Time-optimal neural feedback control of nilpotent systems as a binary classification problem
Sara Bicego, Samuel Gue, Dante Kalise, Nelly Villamizar
TL;DR
This work addresses time-optimal control of linear nilpotent systems with scalar bang-bang inputs by two intertwined strategies: (i) solving the switching-time polynomial system via a deflated Newton method augmented with Hermite quadratic form-based root counting to bound the number of real roots, thereby enabling real-time computation of switching sequences; and (ii) learning a time-optimal feedback map as a binary classifier using synthetic data generated from optimal trajectories, with a confidence-aware augmentation that invokes the open-loop solver when needed. The authors demonstrate scalability up to 5th-order integrators, achieving high classification accuracy (up to 99.61%) and showing robustness to noise, while reducing reliance on computationally expensive algebraic tools such as Gröbner bases. The combination of algebraic root-finding bounds and data-driven feedback yields a practical framework for real-time time-optimal control in nilpotent systems, with clear pathways for extension to other time-optimal or sparse control problems.
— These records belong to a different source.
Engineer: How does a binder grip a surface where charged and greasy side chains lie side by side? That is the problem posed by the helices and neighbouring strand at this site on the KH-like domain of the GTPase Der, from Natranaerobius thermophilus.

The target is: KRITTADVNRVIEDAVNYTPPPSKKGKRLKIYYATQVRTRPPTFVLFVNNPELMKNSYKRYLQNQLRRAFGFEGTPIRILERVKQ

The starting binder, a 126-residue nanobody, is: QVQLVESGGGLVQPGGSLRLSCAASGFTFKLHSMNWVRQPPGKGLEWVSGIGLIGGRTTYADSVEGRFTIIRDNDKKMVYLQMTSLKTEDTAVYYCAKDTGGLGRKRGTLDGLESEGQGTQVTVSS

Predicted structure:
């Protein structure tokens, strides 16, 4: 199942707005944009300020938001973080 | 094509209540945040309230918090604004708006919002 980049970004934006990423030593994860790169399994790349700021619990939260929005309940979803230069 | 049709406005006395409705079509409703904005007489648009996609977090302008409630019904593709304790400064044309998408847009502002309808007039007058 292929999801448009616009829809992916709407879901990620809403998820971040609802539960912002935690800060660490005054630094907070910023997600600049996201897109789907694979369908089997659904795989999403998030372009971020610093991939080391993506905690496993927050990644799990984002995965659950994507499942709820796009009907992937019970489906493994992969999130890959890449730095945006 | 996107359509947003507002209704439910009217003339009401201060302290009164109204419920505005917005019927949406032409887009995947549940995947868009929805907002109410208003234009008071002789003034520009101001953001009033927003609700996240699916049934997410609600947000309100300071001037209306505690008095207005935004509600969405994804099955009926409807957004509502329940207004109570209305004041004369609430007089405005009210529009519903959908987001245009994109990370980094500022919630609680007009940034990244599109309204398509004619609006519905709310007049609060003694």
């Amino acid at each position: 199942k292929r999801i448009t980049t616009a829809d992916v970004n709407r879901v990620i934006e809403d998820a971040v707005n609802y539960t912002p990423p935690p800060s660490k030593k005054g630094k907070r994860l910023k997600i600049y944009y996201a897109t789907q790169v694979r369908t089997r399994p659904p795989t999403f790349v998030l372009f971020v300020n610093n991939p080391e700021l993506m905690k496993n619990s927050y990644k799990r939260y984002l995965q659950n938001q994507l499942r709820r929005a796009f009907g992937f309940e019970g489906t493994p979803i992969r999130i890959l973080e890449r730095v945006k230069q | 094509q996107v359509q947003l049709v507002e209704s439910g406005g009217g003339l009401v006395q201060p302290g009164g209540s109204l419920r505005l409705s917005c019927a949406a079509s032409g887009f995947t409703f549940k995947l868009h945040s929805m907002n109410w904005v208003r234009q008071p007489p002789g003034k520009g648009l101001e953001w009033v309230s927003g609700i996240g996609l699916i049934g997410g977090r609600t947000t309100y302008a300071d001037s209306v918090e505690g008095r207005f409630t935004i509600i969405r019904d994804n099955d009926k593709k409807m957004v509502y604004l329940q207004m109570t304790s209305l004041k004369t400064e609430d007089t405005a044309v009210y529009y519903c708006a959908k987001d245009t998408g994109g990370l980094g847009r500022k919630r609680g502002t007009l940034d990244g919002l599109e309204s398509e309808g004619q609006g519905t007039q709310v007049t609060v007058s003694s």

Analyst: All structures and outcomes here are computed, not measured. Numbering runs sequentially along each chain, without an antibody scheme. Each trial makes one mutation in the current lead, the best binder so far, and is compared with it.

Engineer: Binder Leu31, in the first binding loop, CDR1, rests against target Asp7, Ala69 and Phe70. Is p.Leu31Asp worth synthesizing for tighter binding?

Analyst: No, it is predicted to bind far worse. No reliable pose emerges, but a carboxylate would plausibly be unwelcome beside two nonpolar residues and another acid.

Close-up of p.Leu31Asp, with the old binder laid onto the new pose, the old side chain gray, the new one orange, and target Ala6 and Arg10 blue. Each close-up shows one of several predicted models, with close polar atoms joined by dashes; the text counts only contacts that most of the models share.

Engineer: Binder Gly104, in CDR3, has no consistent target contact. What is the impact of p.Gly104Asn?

Overall, the paper provides a scalable pipeline that integrates deflation-based root search, Hermite-based root counting, and neural classifiers to synthesize robust, real-time Bang-bang feedback laws.
Abstract
A computational method for the synthesis of time-optimal feedback control laws for linear nilpotent systems is proposed. The method is based on the use of the bang-bang theorem, which leads to a characterization of the time-optimal trajectory as a parameter-dependent polynomial system for the control switching sequence. A deflated Newton's method is then applied to exhaust all the real roots of the polynomial system. The root-finding procedure is informed by the Hermite quadratic form, which provides a sharp estimate on the number of real roots to be found. In the second part of the paper, the polynomial systems are sampled and solved to generate a synthetic dataset for the construction of a time-optimal deep neural network -- interpreted as a binary classifier -- via supervised learning. Numerical tests in integrators of increasing dimension assess the accuracy, robustness, and real-time-control capabilities of the approximate control law.